A man who answered the phone at the Durham, North Carolina location of Foss Recycling confirmed they’ve received “about 18 trailers” filled with scooters and bikes over the last week—another source at the same location put the number of trailers closer to 30—and that after their batteries and electronics are removed they’re “going to be recycled.” He declined to give his name to Motherboard and, when asked why, replied “I don’t know where it’s going.”
Why exactly these functional bikes and scooters are being destroyed even when demand for them is at a peak requires diving into the confusing world of four-letter micromobility companies.

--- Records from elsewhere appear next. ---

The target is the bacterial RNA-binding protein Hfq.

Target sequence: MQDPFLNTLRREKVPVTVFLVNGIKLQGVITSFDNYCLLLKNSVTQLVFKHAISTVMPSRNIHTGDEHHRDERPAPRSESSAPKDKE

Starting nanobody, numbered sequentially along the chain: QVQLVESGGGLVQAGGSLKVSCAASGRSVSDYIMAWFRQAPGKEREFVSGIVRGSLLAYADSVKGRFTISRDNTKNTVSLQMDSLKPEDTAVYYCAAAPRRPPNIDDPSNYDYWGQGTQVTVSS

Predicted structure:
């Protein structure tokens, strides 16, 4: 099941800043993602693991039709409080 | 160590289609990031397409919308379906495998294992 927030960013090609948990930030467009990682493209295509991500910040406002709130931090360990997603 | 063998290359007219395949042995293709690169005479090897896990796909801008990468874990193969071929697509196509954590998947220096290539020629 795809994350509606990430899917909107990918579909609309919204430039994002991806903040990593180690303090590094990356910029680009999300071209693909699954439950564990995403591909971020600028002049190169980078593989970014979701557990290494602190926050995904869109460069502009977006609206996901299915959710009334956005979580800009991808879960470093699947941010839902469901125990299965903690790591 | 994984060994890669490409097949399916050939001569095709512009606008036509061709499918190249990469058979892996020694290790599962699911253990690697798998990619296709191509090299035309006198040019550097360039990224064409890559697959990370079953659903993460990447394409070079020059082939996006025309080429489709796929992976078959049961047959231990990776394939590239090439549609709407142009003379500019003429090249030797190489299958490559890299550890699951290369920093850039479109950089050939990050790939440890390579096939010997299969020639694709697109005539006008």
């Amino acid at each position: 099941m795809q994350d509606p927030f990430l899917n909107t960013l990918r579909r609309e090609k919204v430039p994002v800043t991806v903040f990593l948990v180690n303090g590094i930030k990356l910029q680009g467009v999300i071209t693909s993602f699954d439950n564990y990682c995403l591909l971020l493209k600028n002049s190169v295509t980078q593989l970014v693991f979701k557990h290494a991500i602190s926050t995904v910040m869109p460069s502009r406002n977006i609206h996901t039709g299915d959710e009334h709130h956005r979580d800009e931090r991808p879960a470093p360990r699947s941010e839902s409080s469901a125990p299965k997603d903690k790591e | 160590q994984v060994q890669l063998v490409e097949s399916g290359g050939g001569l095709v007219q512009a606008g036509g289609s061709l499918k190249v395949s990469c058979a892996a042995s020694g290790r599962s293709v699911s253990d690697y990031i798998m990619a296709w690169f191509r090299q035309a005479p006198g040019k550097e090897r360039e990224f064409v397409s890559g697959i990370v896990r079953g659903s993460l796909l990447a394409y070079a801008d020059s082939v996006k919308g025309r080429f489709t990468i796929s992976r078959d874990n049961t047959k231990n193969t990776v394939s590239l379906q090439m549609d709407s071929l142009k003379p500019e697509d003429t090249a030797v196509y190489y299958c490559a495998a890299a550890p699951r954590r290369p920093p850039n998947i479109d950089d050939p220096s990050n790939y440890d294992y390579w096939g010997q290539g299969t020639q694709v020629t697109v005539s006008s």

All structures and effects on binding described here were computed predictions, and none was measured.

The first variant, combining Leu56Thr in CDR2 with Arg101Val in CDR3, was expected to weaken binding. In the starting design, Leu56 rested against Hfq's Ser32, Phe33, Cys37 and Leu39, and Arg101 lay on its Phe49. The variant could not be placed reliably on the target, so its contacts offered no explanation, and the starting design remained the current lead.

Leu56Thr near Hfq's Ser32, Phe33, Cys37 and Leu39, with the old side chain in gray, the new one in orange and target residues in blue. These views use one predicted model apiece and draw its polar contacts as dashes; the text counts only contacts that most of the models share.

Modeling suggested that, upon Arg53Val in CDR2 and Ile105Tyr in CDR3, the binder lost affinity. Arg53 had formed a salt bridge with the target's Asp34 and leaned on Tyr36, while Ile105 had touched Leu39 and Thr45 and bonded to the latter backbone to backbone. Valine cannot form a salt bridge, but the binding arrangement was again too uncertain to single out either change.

JUMP was acquired by Uber in 2018 as a diversification effort prior to going public to signal to investors it was well-positioned for whatever transportation trends may emerge over time. But it was always an awkward fit, and a money-losing one to boot. The recent sale to Lime put JUMP’s fate in question.
As for which company is responsible for selling off the bikes and scooters for scrap, Lime says it wasn’t them. “As part of the JUMP acquisition, we took possession of tens of thousands of e-bikes—including the spare parts and tools to fix them—and have already begun to deploy them,” a Lime spokesperson told Motherboard. “We have not recycled any of the JUMP e-bikes in our fleet and are committed to scaling and operating them during this critical time.” The spokesperson added that when the transaction officially closes, Lime plans to work with Uber to “find sustainable ways to donate and re-use any remaining e-bikes in their inventory.”

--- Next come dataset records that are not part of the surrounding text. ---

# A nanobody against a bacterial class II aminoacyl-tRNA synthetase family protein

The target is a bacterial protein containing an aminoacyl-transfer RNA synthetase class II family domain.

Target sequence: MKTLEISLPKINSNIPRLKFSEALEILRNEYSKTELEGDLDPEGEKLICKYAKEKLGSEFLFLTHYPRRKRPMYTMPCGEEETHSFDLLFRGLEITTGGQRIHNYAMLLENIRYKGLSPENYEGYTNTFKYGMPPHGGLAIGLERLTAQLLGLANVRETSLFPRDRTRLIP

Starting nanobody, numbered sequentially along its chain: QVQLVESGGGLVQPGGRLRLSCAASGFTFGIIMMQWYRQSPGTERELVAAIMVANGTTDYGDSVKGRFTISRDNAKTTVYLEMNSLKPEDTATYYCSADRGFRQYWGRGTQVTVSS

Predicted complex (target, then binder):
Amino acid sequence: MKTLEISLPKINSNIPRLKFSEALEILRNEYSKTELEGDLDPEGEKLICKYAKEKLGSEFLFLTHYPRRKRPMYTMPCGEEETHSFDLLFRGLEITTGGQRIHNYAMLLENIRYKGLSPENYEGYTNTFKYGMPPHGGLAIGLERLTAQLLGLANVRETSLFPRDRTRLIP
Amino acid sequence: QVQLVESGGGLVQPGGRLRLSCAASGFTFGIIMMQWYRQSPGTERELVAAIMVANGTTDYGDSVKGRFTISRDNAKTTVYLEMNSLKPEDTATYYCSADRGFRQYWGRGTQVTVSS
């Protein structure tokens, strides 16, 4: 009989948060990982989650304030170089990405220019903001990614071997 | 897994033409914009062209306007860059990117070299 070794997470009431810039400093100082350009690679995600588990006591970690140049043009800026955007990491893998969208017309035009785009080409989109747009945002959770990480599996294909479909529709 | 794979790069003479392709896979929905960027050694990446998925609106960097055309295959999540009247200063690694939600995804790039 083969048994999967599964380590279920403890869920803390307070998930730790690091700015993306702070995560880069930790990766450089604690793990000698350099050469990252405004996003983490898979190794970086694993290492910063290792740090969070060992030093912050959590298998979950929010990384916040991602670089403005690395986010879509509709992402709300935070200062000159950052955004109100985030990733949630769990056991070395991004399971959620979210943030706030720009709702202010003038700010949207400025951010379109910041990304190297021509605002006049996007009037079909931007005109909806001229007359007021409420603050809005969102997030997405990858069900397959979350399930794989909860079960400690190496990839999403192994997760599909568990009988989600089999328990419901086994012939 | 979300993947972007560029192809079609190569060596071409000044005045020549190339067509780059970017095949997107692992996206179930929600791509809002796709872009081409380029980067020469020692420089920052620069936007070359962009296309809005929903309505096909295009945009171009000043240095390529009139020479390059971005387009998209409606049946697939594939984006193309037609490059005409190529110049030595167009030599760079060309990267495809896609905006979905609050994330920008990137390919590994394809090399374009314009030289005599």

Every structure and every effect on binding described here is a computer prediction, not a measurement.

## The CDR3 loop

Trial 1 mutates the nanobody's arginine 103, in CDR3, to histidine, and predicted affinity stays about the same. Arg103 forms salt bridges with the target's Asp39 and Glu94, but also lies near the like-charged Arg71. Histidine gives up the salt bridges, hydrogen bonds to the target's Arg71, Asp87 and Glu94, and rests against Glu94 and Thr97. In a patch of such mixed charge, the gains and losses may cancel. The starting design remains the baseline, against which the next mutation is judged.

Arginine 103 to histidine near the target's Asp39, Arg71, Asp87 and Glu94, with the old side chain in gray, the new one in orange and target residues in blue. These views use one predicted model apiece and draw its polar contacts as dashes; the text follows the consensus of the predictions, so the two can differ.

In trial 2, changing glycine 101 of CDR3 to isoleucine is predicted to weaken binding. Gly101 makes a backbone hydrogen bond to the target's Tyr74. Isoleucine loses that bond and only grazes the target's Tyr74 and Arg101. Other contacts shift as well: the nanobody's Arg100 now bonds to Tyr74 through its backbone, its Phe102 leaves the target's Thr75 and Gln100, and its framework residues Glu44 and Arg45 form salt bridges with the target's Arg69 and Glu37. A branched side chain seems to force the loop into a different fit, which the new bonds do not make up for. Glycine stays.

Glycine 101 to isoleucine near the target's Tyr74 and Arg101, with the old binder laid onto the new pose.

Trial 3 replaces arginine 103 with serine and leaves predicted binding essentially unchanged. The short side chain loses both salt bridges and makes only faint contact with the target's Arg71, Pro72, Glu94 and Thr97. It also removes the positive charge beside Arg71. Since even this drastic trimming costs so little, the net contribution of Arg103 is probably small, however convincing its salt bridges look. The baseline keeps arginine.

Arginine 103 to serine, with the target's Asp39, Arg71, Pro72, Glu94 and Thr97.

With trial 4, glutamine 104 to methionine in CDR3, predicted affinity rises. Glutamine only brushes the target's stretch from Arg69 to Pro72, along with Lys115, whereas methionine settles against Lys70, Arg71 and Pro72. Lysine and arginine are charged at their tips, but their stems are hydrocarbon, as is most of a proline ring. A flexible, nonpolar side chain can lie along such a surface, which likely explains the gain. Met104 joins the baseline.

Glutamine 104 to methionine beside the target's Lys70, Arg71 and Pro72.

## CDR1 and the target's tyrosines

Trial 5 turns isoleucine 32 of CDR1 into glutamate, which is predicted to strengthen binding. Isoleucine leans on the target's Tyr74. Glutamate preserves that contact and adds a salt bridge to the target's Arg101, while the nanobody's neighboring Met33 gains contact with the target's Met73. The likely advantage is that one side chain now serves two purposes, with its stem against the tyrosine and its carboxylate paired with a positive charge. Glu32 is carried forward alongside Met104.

An Uber spokesperson said the company kept the older models. "We explored donating the remaining, older-model bikes, but given many significant issues—including maintenance, liability, safety concerns, and a lack of consumer-grade charging equipment—we decided the best approach was to responsibly recycle them."
The man at Foss Recycling told Motherboard their contract is not with either Uber or Lime, but with a company called Blue Sky Trading, which is removing and keeping the electronic and battery components. After that, the man said the bikes and scooters will “be shredded through the auto shredder, and the metal will be distributed out from there.”
The mass bike and scooter destruction, especially when demand for biking is at such a height, is yet another piece of evidence that the well-intentioned goals of micromobility workers who believed they were working to promote sustainable transportation does not ultimately align with the goals of the companies they worked for. Last month, Bird laid off more than 400 employees, some of whom openly questioned whether the company could ever achieve the grand vision it sold to investors.
For his part, the former JUMP employee sees this as yet another lost opportunity. “An amazing COVID e-bike program could've done so much good and instead we have horrific images of bikes being eaten by the Claw at the dump. It's a shameful nightmare.”